I saw an ad in The Village Voice for a position in a medical office on East 43rd Street called Contemporary Psychological Services. When I went to the interview, I was told they needed a front desk person, I would have to buy a nurse’s uniform and the salary was $250 a week. That was an enormous amount compared to the meager $2.95 an hour I was making at SYMS.

Then I found out the catch: I would not only have to perform front desk duties, but also be a sex surrogate. Contemporary Psychological Services offered sex surrogates to men with sexual dysfunction.

Since I had sex with John, the Covenant House case worker, I already felt used and dirty. My self-esteem was completely nonexistent by this time, so I took the job. I find it sad and ironic that a barely 18-year-old girl, with very little sexual experience, would be hired as a sex surrogate.

I told the Franciscan nuns that I was working in a medical office. I left the convent every morning wearing my nurse’s uniform, so they believed me.

Contemporary Psychological Services was run by two men. Their main goal was not to help sexually dysfunctional men, but rather make money - lots and lots of money. They advertised in the NYC newspapers and had a large clientele.

An older woman named Gita told what to do with the men. She was a “therapist,” although I never saw her credentials hanging on her office wall, if she had any credentials at all.

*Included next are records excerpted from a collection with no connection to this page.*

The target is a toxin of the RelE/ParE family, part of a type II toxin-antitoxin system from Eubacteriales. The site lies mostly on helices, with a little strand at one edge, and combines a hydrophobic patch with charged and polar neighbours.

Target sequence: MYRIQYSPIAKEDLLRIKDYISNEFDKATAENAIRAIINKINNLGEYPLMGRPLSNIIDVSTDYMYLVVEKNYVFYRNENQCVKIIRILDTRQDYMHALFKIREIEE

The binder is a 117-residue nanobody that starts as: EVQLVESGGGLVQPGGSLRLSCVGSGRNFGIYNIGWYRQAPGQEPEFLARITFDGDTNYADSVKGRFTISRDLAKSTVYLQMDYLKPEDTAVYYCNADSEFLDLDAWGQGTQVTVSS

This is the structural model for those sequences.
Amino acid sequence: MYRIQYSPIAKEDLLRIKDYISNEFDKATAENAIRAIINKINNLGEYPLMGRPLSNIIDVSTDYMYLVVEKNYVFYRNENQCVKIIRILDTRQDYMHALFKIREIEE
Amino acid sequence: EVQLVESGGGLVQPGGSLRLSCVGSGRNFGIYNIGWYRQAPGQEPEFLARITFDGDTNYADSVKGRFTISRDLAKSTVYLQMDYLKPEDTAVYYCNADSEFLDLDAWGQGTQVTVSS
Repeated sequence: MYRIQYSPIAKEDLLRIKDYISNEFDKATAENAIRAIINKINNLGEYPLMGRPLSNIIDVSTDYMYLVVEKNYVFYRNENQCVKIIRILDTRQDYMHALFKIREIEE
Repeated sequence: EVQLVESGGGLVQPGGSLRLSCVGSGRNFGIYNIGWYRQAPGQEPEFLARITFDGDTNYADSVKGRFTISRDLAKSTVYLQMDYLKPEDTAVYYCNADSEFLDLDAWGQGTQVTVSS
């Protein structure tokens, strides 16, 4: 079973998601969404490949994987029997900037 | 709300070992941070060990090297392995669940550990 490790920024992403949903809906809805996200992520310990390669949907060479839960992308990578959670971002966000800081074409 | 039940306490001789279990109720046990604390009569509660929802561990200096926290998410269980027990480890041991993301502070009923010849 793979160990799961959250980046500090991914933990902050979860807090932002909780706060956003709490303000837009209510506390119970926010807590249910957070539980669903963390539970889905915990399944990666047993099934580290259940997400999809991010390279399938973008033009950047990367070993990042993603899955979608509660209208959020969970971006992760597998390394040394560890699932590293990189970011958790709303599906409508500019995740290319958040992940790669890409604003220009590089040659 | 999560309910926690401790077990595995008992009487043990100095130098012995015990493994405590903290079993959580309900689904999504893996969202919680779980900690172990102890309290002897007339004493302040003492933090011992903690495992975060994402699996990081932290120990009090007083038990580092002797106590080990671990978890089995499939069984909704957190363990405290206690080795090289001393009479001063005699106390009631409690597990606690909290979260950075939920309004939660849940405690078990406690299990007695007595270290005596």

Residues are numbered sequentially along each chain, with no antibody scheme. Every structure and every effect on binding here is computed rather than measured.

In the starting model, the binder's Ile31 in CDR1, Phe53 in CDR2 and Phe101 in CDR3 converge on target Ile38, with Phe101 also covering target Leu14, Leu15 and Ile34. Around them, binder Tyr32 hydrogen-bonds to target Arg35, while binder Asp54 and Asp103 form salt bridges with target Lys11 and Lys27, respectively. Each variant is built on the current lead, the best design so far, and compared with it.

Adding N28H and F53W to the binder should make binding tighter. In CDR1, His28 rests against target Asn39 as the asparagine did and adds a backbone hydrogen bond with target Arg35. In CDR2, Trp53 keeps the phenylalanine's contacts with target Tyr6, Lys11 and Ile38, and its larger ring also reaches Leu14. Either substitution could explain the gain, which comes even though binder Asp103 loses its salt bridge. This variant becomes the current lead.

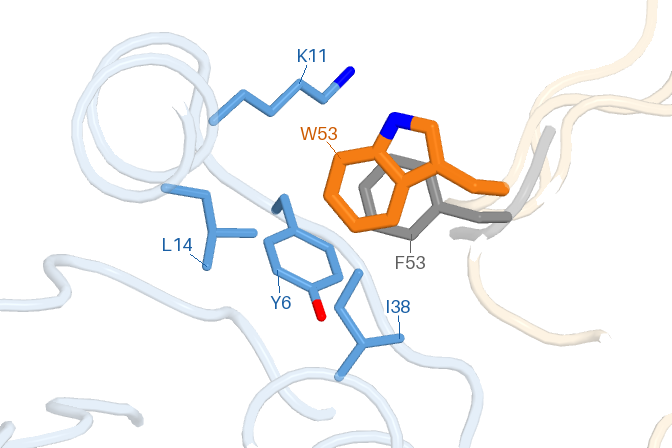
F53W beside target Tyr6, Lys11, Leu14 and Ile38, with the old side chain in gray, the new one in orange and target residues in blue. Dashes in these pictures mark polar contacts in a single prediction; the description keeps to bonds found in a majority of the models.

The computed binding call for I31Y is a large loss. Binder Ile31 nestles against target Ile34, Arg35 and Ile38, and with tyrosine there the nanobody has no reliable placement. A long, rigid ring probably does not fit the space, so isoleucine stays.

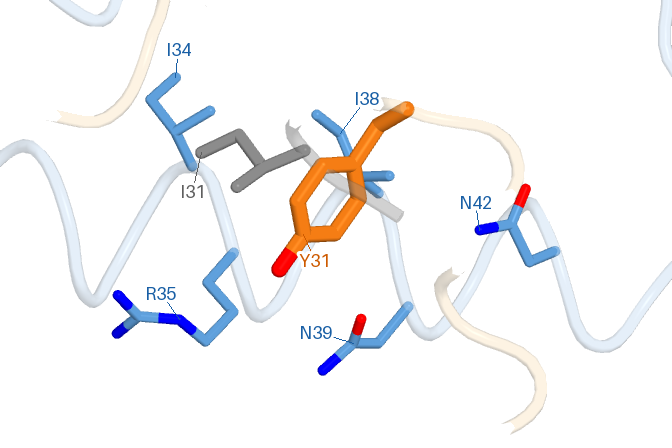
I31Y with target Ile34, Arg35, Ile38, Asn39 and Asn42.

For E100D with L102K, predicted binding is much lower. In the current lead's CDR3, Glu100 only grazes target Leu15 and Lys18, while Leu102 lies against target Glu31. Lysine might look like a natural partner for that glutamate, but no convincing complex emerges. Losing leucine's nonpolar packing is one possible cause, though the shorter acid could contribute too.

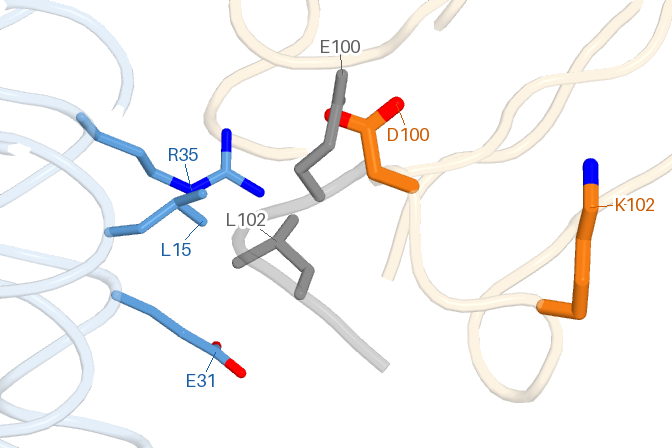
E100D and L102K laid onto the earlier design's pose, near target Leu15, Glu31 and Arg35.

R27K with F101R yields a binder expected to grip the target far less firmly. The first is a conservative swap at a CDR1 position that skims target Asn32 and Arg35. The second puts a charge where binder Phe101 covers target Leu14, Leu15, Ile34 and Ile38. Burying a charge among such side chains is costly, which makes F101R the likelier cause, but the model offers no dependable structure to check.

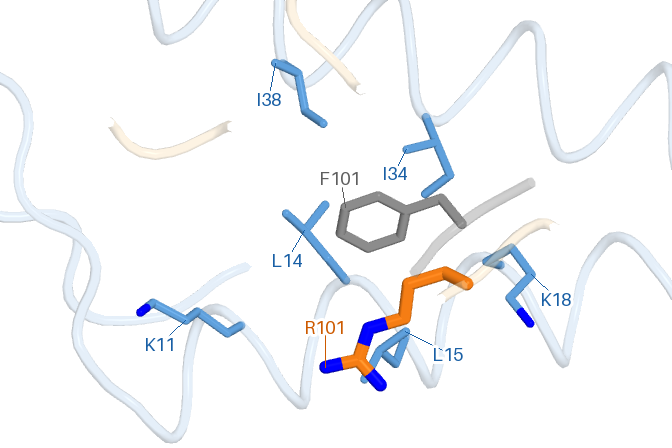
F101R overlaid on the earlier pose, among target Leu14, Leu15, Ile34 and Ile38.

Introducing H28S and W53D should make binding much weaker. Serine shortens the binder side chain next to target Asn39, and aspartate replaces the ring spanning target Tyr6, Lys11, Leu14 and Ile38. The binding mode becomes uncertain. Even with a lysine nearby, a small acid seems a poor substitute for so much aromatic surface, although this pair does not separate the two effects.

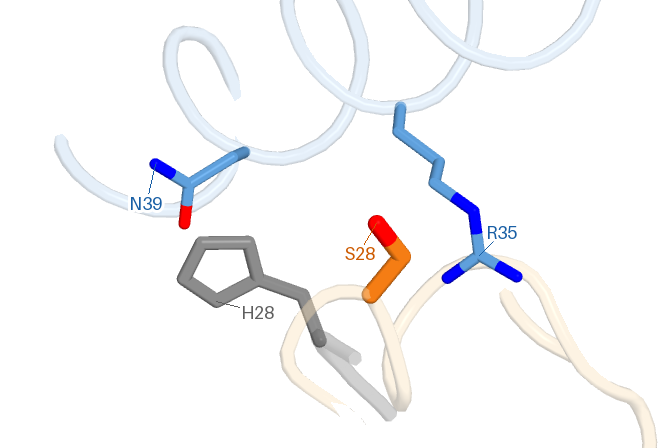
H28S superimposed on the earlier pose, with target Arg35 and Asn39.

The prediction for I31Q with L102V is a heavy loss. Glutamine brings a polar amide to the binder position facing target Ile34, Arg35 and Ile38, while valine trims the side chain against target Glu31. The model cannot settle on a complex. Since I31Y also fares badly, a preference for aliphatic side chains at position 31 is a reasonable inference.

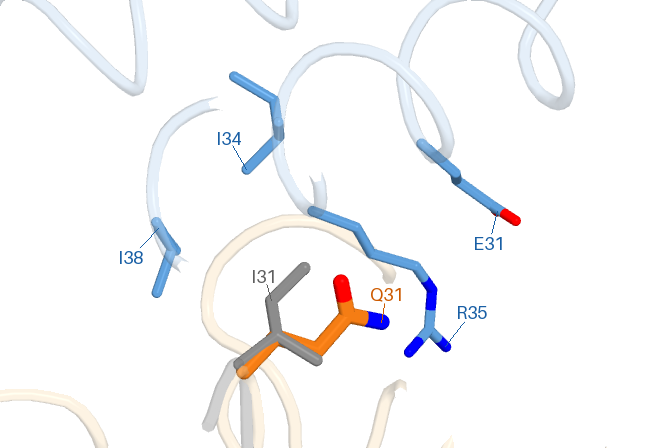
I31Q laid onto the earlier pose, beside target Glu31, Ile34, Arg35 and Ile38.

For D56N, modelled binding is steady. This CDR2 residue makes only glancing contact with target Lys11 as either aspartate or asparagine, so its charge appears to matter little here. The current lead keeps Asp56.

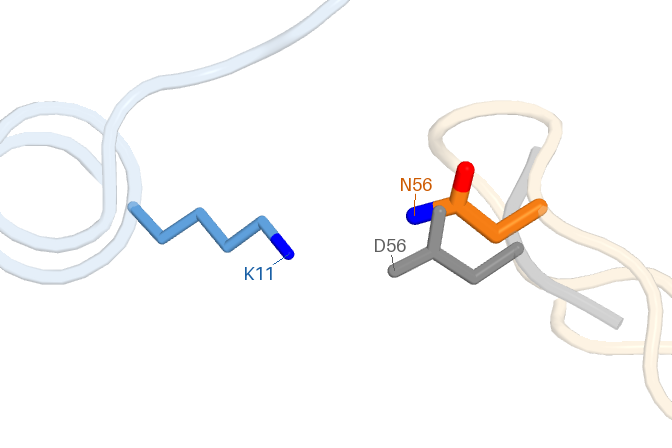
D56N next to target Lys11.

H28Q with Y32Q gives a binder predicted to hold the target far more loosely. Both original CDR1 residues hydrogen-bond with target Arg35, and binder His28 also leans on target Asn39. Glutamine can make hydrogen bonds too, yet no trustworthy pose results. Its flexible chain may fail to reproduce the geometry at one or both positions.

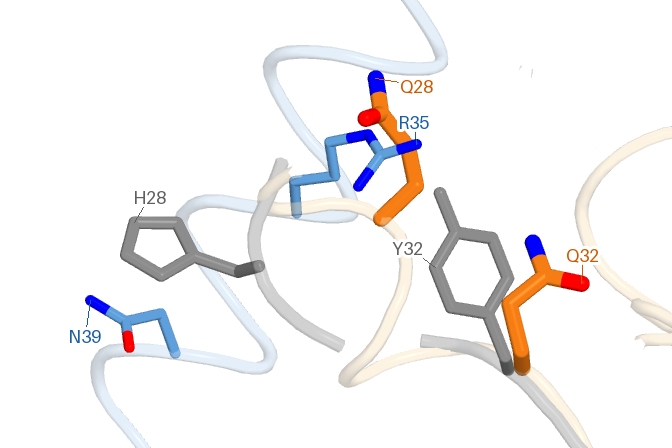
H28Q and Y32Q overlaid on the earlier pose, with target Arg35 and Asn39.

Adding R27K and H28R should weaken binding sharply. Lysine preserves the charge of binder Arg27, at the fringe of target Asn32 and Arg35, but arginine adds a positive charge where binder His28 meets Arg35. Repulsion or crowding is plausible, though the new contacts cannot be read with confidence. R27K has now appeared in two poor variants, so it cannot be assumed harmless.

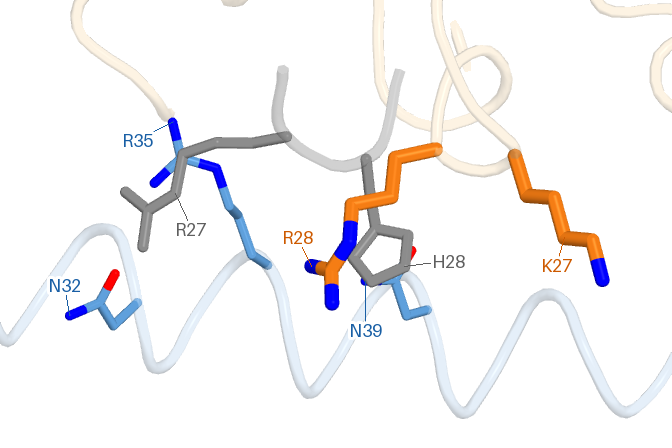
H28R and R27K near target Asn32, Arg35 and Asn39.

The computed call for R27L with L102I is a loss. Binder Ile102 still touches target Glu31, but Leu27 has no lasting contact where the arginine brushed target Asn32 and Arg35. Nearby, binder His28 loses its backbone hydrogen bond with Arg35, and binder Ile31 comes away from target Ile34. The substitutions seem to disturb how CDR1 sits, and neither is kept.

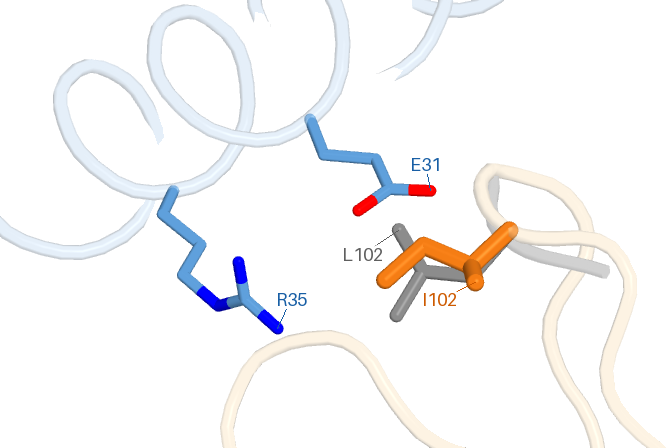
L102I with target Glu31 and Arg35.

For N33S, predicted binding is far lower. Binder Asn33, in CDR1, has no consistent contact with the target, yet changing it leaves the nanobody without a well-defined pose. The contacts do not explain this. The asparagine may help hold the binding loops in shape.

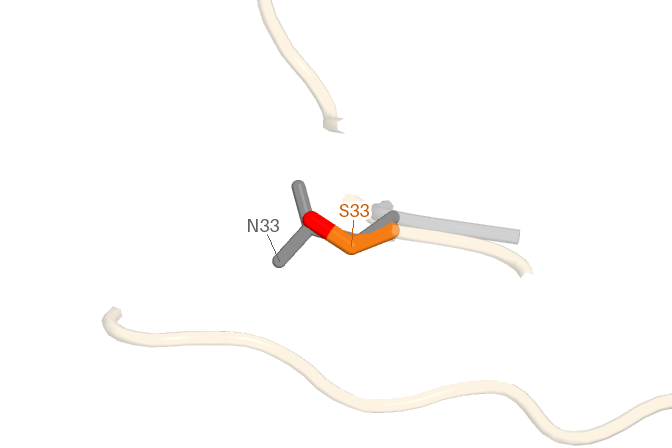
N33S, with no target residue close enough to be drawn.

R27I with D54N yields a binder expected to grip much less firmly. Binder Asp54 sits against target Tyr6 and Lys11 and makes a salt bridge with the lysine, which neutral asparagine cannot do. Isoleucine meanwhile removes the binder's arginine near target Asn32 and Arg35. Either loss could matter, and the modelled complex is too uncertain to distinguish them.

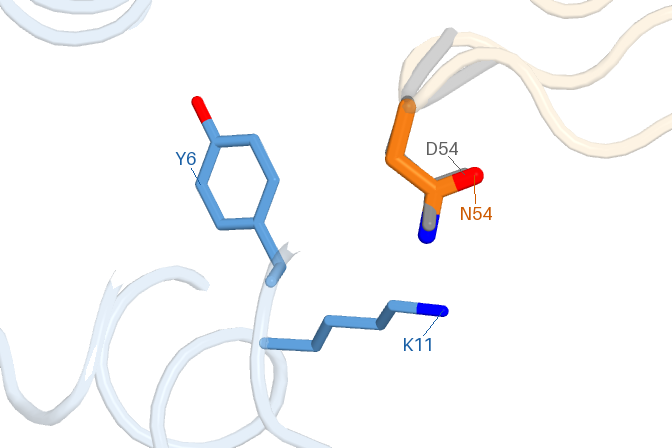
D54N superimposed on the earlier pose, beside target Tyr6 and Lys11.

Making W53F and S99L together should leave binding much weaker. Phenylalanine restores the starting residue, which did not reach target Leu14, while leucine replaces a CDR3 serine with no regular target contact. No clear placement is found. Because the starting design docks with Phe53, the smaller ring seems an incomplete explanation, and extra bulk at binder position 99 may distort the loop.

Gita’s first question to me was, “How’s your fellatio?”

I didn’t know what the word meant.

Perplexed, I asked, "Fella who?"

The vast majority of the men I saw did not seem to have sexual dysfunction at all. All they wanted was a prostitute.

I consider this job as my entry into the sex industry. I hated every minute of it.

Whenever I think of that awful place I can still smell its stench - a putrid blend of baby oil, latex and men.

I worked the front desk with a fortyish woman named Dorothy who was not one of the surrogates. She asked me to move in with her. Dorothy lived on East 15th Street in a very nice building and needed help paying the rent.

I agreed, but though I paid half of the rent and all the other bills, I did not have a bedroom. I slept on a futon in her living room.

I had been living with Dorothy for two weeks when she told me I would have to move because her mother was coming for a visit.

She recommended I check into the nearby Hotel 17, which I found to be a disgusting, filthy, roach-infested, dilapidated hellhole. I stayed there one night and kept on all the lights.

One of the other sex surrogates told me to relocate to her building. She lived across the River.

So again, I moved. But this time it was to my very first place. After being in New York for 8 months, finally, at the age of 18, I was no longer homeless. It was a furnished efficiency, but it counted as an official apartment and I was paying the rent on my own.

Though I wasn’t proud of the way I was making a living, at least I was independent. As miserable as I was on my own, anything, anything was better than being abused by my mother.

During my first 8 months away from Ma, I had been attacked, raped and mugged. I had gone through 6 jobs, moved 7 times, lost my virginity to an older man and became a sex surrogate.

Yet through it all, I had survived. It is the one good trait I inherited from my mother. Ma always knew how to survive.

Today I still stand firm in the knowledge that no matter what happens to me in this life, I will survive.